Dia 03 de setembro, ontem, foi dia do Biólogo. Eu sou bióloga. Eu esqueci da data – a Alline que me lembrou. Vergonhoso esse esquecimento. Mas talvez reflita um pouco minha reticência com tantas datas comemorativas. Elas existem como pausas de um ano para reflexões, e olhando sob essa perspectiva, há muita coisa a refletir no caminho que trilhei da profissão que escolhi. Muita coisa ainda a perguntar nesta vida de bióloga.

Sobre a Biologia

De maneira bem simplificada, biologia é o estudo da vida. Qualquer vida. Parece super-simples de entender, mas basta você rebater com a pergunta: “E o que é vida?” para a confusão começar. Quando eu estava na escola primária, aprendi que ser vivo é tudo que “nasce, cresce, reproduz, envelhece e morre”. Mais tarde, uma resposta mais elaborada e não menos incompleta apareceu.
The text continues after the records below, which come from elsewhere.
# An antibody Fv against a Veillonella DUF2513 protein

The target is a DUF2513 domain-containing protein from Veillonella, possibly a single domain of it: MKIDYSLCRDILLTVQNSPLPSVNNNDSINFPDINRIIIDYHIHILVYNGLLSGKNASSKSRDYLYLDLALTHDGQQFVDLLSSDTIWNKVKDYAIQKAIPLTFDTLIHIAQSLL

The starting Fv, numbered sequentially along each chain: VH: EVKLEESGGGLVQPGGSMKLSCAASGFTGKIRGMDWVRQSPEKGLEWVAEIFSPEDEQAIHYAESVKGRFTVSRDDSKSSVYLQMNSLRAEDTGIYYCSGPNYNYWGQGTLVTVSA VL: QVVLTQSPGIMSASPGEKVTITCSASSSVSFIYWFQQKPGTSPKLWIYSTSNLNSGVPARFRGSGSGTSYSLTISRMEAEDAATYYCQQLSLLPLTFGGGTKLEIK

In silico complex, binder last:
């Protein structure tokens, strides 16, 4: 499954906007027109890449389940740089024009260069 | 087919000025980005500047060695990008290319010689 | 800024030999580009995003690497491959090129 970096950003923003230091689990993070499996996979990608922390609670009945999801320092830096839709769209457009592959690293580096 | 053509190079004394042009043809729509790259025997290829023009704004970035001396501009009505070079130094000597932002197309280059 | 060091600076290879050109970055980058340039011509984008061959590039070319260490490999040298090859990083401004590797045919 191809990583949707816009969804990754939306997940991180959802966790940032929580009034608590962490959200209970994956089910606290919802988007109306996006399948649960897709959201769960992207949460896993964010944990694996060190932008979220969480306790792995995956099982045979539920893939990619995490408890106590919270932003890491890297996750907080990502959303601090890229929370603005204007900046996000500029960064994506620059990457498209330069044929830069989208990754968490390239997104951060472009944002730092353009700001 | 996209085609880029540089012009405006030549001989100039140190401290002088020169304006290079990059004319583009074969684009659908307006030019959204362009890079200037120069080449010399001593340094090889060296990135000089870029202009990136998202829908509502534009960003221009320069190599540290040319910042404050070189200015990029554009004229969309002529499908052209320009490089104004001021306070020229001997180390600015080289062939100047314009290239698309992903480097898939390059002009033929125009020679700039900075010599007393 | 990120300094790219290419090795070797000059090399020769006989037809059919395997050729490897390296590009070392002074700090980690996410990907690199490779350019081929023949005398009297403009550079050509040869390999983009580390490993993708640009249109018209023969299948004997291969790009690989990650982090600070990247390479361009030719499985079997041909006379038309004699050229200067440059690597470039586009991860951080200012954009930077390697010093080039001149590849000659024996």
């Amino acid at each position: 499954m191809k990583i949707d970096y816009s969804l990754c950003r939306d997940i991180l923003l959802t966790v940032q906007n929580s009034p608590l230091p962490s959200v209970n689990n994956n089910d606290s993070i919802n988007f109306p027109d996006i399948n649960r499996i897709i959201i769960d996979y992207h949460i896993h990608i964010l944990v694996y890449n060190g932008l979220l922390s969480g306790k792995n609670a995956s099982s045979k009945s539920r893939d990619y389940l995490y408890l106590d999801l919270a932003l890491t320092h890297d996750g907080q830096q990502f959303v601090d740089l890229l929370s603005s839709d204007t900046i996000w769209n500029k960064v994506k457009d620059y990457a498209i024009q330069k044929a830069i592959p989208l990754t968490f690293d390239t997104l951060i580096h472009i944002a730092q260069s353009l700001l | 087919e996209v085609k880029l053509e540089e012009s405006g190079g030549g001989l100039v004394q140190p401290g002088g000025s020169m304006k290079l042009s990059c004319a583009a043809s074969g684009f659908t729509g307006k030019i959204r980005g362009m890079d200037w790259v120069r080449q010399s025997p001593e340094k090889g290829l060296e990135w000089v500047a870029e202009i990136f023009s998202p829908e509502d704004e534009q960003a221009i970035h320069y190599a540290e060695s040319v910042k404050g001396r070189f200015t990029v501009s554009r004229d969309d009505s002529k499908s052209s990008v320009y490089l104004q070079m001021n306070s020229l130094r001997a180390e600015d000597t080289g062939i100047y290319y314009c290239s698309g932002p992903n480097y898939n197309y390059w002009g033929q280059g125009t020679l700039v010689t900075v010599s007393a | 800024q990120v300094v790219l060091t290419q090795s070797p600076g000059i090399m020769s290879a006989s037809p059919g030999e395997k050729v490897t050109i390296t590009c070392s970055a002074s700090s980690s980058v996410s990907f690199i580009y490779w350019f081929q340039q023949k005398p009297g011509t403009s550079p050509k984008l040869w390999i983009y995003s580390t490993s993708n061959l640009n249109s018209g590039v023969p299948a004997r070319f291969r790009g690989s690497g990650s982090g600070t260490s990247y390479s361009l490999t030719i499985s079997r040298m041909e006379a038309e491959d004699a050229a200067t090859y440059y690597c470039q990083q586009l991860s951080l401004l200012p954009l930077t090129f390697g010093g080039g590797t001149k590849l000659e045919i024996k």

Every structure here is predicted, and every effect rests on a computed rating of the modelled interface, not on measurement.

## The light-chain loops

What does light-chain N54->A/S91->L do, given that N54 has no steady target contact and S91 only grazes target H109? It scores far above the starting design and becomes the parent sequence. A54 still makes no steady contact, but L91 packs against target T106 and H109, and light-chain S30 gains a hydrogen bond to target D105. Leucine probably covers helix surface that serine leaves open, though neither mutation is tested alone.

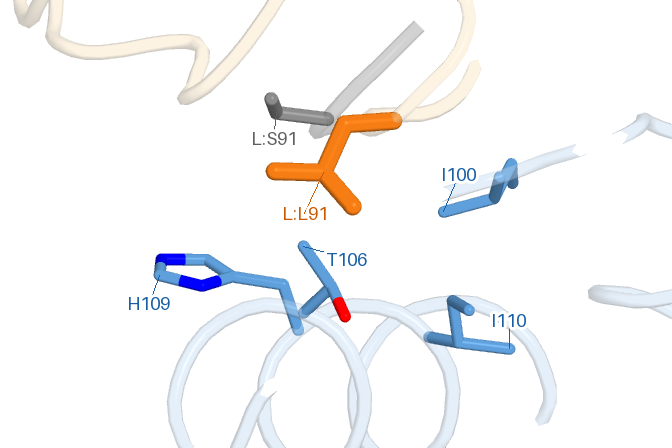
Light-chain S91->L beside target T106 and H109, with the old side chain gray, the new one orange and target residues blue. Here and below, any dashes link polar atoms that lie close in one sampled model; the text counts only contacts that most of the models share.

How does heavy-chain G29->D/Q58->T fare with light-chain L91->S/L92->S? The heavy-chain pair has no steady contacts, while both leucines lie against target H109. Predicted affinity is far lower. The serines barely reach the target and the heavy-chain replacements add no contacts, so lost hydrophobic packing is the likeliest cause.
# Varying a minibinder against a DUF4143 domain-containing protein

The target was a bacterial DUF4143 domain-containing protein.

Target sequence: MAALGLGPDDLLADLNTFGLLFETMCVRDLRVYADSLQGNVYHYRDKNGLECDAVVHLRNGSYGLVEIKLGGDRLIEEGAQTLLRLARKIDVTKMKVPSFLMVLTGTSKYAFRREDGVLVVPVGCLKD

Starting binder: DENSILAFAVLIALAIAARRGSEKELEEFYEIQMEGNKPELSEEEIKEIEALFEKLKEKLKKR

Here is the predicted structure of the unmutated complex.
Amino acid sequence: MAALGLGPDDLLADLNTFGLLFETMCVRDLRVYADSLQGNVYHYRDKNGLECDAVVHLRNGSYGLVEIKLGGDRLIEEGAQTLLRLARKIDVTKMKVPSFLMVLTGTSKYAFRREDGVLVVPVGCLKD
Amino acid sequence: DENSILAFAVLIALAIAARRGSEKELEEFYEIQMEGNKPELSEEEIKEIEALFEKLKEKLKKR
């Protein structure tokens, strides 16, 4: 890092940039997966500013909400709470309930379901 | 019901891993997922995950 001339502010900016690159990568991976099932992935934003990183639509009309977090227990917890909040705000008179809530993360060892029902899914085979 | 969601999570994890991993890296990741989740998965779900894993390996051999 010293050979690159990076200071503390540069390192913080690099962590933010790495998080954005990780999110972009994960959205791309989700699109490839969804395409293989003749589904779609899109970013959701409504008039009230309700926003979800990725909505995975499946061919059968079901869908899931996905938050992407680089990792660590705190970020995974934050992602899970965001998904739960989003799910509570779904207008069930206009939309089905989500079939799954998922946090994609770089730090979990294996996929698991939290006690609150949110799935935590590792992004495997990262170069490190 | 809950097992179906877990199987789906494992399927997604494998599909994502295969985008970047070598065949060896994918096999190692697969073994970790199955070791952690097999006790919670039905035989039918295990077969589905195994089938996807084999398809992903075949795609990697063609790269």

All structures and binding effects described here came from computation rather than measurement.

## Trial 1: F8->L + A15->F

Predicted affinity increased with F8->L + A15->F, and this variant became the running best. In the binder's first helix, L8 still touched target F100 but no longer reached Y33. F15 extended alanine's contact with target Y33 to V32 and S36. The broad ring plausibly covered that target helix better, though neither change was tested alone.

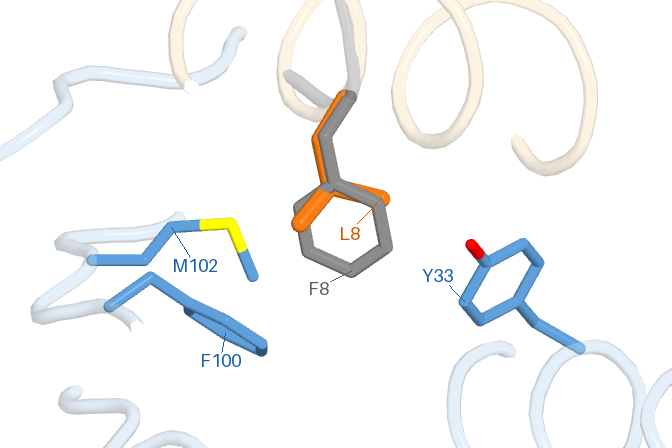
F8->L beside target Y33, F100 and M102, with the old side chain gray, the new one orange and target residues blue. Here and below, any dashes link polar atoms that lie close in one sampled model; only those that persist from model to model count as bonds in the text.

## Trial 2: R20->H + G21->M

Um ser vivo passou a ser aquele que:

  • É composto por uma célula, pelo menos;
  • É formado por compostos orgânicos como proteínas, ácidos nucléicos, carboidratos e lipídios;
  • Mantém-se em equilíbrio homeostático por um período;
  • Possui um metabolismo de consumo, transformação e gasto de energia e matéria, além de uma forma de excretar o que é desnecessário à sobrevivência;
  • Sua espécie evoluirá.

Parênteses

Repare que nessa definição, os vírus e príons, meros agentes infectantes que não têm uma célula delimitada, poderiam ser descartados do mundo “vivo”. É claro que não o são, portanto, a definição teve que crescer um pouquinho para abrigar esses parasitas moleculares. Nada que bons virologistas não dêem jeito. E a definição de vida hoje inclui tudo, de príon a nós, humanos. Alguns ainda mais simplistas dizem que vida é tudo aquilo que está “após a concepção e antes da morte”. Essa visão não me satisfaz, porque nesse caso, uma estrela também pode ser vida, né não?

Organização da vida

Para chegar nessa compilação do que é um ser vivo, tenha certeza, muitas perguntas foram elaboradas, bem ou mal, por diversos cientistas. Muitas reuniões, congressos, discussões. Muitas questões. A vida não é tão simples assim que caiba numa definição só tão fácil.

Num curso de biologia normal, aprendemos que o estudo da vida pode ser feito em vários níveis: desde moléculas de uma única célula até populações inteiras de animais e plantas. Podemos estudar suas funções. Estudar as interações que os indivíduos fazem uns com os outros, espécies diferentes ou não. Podemos estudar suas características básicas, anatômicas. E mais um sem-fim de campos, para todos os gostos e sabores. Mas aprendemos algo mais valioso ainda num curso de ciência, que não está bem delineado no currículo. Não é uma disciplina que vale A, B ou C. Eu explico com calma.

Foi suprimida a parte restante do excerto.